To help clear up these conflicting interpretations, the researchers started by reanalyzing data from the Cross-Cultural Tears (CCT) project, which included responses from more than 7,000 individuals worldwide.
Participants rated tearful and non-tearful faces based on their perceived honesty. Overall, participants rated tearful individuals as more honest – especially in emotionally charged situations. But those ratings varied widely by country, target gender, and situational appropriateness.
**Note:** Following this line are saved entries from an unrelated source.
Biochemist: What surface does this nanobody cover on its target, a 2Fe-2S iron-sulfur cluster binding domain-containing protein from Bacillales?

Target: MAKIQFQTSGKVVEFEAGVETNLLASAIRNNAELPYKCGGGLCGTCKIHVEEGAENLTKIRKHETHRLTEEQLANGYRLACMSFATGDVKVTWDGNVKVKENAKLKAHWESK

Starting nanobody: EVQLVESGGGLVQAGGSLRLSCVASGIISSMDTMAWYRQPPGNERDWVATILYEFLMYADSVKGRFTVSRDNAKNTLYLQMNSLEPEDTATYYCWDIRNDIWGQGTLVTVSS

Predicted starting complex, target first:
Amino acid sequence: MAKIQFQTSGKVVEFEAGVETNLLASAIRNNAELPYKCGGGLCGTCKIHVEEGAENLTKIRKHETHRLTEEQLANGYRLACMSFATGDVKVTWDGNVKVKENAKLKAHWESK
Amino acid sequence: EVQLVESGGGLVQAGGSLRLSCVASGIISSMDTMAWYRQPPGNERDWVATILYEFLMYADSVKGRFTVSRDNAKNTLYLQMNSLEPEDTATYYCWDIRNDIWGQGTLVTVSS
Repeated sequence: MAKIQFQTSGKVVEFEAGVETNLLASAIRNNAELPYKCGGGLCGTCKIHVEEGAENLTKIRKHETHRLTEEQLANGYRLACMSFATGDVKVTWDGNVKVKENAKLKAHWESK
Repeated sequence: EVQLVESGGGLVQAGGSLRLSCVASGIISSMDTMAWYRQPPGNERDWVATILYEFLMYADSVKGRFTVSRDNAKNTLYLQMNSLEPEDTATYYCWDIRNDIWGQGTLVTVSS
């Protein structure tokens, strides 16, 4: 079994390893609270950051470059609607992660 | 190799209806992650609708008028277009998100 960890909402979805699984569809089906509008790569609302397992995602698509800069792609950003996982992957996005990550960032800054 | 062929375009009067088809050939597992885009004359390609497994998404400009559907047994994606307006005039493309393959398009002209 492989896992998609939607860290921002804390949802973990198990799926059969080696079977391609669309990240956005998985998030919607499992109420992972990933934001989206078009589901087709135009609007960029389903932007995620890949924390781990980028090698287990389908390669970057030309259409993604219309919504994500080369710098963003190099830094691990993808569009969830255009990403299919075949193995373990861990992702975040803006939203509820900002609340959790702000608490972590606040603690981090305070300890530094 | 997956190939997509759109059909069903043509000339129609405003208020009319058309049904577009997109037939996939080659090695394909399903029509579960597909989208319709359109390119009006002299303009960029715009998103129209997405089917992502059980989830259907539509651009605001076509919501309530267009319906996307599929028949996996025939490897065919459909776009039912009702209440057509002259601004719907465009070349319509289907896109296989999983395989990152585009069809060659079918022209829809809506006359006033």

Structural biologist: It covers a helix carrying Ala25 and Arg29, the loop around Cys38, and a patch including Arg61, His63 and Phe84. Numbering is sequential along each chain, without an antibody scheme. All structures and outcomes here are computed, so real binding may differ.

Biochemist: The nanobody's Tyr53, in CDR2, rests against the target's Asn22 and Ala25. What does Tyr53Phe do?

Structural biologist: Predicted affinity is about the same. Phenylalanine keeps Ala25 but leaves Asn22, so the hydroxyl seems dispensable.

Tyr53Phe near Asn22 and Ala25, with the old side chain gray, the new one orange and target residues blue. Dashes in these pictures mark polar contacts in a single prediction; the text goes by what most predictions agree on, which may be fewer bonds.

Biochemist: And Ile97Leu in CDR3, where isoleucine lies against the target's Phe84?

Warm Faces, Cold Receptions?
This paper draws on two primary experiments that included participants from Poland, Norway, South Africa, Canada, and the United Kingdom. In each of those, participants evaluated digitally manipulated portraits of random people – some with tears, some without – who’d been placed in either manipulative or neutral vignettes.
The researchers also varied the facial warmth of the photo subjects in a bid to make some of them look more trustworthy.
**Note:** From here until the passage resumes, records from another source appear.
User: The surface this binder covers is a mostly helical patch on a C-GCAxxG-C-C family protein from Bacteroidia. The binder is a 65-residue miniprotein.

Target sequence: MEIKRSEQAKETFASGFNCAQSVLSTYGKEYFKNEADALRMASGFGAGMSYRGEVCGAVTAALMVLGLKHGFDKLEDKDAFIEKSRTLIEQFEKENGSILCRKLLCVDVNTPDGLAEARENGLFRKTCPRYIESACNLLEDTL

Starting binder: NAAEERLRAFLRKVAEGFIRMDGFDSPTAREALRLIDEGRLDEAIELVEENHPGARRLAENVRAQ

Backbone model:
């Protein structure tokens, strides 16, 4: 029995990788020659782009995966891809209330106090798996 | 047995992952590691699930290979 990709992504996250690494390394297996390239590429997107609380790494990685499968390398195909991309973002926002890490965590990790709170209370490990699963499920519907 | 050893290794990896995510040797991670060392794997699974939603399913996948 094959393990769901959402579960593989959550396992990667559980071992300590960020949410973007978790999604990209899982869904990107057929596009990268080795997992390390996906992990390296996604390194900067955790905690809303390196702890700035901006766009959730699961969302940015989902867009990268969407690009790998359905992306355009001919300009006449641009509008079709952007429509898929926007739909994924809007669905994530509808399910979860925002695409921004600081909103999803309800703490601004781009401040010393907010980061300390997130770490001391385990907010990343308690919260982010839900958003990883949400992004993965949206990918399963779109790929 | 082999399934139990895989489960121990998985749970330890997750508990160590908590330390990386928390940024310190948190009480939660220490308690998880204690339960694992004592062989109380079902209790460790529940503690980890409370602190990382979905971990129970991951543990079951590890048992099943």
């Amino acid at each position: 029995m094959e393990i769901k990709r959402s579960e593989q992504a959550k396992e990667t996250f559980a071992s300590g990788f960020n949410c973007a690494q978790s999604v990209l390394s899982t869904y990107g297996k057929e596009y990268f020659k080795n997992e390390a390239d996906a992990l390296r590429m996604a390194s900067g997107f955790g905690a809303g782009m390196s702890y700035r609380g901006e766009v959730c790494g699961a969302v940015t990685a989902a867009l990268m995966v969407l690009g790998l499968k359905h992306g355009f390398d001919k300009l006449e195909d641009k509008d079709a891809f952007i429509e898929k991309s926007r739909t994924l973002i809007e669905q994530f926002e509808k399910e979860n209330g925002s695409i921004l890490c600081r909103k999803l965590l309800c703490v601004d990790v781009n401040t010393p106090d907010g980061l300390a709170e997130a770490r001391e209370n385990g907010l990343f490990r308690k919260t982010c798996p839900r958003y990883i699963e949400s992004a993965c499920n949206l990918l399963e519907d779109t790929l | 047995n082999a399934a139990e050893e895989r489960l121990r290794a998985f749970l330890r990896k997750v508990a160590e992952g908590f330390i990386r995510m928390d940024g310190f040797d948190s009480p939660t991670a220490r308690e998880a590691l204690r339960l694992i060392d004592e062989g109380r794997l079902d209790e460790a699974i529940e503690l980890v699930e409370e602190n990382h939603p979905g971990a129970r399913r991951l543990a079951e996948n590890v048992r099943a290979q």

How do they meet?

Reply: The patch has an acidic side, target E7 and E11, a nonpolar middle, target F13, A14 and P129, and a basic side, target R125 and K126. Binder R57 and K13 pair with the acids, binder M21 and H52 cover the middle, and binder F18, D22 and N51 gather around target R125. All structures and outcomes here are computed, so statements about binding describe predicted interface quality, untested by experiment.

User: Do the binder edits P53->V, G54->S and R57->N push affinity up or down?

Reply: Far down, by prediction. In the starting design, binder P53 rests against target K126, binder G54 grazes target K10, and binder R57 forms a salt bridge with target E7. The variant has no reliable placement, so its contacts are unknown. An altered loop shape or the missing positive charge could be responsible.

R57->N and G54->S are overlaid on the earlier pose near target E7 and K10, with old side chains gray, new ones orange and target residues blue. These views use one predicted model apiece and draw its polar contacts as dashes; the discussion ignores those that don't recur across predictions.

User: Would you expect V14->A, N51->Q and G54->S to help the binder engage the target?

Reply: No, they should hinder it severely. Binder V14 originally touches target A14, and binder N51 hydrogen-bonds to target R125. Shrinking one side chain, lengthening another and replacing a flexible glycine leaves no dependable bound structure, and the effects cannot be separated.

Notably, tears improved the perception of honesty more for faces that looked colder or less warm. The researchers theorized that could be due, in part, because observers subconsciously thought those individuals had more to prove. For faces that already looked warm and trustworthy, tears actually undercut one’s perceived honesty.
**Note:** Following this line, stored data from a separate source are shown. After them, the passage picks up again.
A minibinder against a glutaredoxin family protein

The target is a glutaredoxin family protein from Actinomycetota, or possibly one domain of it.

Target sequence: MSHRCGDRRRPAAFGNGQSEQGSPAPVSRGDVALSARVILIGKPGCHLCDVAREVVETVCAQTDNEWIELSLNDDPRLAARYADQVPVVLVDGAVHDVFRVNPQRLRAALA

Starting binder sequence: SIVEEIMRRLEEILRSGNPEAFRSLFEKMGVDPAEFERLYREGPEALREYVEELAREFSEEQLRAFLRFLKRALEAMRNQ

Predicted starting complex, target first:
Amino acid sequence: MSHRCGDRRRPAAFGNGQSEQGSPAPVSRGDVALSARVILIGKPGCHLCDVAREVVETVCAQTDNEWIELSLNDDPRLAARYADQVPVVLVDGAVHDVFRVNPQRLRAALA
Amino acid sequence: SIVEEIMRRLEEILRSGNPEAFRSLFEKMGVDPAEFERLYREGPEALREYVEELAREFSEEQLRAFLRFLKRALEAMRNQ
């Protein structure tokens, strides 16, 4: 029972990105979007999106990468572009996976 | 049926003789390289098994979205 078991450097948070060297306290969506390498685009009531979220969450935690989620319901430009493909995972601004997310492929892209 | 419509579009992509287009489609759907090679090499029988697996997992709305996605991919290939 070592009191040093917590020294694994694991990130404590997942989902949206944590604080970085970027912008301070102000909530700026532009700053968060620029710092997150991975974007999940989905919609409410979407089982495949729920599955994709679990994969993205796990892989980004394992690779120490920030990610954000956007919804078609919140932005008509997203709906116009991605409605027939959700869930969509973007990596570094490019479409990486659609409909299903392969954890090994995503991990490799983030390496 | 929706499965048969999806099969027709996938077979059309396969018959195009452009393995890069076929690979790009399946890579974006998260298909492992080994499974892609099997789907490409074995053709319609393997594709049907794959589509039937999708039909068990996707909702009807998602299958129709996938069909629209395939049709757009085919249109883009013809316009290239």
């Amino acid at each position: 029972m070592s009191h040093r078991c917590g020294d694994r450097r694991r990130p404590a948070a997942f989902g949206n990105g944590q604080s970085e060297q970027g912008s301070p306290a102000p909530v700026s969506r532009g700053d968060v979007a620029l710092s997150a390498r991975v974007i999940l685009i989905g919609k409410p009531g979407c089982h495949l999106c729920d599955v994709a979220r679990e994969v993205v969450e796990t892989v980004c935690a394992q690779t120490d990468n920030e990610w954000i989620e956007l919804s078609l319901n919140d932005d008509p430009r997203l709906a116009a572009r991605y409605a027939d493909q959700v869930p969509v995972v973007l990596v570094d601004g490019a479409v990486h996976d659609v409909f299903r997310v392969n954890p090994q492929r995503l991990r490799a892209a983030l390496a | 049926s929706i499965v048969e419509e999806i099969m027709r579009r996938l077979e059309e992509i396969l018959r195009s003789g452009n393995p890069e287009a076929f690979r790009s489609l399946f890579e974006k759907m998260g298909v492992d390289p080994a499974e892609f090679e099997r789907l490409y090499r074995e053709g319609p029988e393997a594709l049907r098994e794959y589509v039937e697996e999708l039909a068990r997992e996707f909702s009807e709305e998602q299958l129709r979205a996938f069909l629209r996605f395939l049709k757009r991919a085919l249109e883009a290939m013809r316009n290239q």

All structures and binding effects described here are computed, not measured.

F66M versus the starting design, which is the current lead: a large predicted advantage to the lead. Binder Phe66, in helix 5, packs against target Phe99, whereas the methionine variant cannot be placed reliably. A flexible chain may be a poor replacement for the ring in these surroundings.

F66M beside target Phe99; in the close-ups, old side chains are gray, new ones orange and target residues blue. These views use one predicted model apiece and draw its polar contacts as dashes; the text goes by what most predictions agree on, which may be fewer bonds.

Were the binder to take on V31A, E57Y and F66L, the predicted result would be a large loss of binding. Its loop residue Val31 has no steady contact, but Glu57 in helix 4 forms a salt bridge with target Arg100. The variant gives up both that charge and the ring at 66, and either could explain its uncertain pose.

Manipulative scenarios, such as trying to cut in a medical line or persuade a partner to do something – also dampened the honesty boost of tears across the board. And while both male and female targets cried, men’s tears were more likely to boost perceived honesty and support intentions.
The study participants were more likely to view female criers as manipulative, especially in emotionally charged or strategic situations.
Personality Matters
The observer’s own disposition also figured in the equation. People scoring high on psychopathy or Machiavellianism (two traits from the “Dark Triad) were less likely to interpret tears as honest.
In other words, individuals prone to distrust or manipulation themselves were less likely to trust someone else’s tears, too.
Meanwhile, perceived authenticity and manipulativeness mediated the effects of tears on honesty. If a crying individual seemed authentic and less manipulative, participants deemed those to be more honest and more in need of support.
Cultural Nuances, Subtle Biases
While the researchers didn’t test specific cultural hypotheses, the global scope of their study revealed variations across countries, especially around baseline trust levels and gender expectations.
For example, people in Norway – one of the highest-trust countries in the sample – responded more positively to tears than participants in South Africa, where baseline trust levels are lower.
Despite these nuances, the authors stress that most effects, while statistically significant, were small in size – suggesting that people’s snap judgments about crying are malleable, often unconscious, and deserve further exploration.
Emotional tears might nudge our perception of honesty, but they don’t guarantee it. We decode them through layers of context, bias, and belief. Even if we don’t realize it.